The task:
From the line containing "Q: Does K54N+V62W" to the last line of the records below, repeat every line exactly and add nothing else.

※

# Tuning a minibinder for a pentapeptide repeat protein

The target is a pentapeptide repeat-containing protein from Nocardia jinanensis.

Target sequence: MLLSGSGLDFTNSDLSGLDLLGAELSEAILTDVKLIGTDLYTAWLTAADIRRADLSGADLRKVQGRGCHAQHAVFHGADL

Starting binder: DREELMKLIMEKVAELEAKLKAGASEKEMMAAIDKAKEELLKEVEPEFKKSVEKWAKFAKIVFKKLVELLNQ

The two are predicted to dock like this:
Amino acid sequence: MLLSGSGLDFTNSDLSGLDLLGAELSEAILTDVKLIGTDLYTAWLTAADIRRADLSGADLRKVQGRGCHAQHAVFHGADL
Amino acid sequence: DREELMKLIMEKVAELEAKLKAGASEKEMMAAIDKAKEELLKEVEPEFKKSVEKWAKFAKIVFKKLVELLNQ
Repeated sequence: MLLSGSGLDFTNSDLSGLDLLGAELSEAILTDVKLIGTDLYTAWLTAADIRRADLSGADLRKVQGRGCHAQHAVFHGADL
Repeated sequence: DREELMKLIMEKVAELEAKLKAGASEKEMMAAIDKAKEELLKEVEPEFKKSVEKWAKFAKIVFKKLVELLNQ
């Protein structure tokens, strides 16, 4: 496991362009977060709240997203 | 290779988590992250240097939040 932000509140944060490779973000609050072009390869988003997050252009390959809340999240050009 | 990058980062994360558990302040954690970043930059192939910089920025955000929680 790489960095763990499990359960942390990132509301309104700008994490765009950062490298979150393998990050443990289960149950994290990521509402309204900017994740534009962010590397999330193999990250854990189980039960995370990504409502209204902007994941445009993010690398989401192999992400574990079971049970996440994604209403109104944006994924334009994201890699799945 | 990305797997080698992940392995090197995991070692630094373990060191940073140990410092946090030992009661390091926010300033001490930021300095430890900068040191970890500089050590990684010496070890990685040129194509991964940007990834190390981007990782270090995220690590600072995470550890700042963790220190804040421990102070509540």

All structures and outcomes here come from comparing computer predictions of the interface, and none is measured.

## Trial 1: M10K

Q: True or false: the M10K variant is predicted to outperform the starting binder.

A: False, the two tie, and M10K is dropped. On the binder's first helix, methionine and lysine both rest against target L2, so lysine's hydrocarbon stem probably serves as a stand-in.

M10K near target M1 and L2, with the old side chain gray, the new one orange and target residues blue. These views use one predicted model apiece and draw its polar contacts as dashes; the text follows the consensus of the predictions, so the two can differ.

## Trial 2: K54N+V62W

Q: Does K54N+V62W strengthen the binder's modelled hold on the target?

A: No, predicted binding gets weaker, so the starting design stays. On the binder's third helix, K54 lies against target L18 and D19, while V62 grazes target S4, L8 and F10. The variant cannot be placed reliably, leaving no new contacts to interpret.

※

Exercise response:
Q: Does K54N+V62W strengthen the binder's modelled hold on the target?

A: No, predicted binding gets weaker, so the starting design stays. On the binder's third helix, K54 lies against target L18 and D19, while V62 grazes target S4, L8 and F10. The variant cannot be placed reliably, leaving no new contacts to interpret.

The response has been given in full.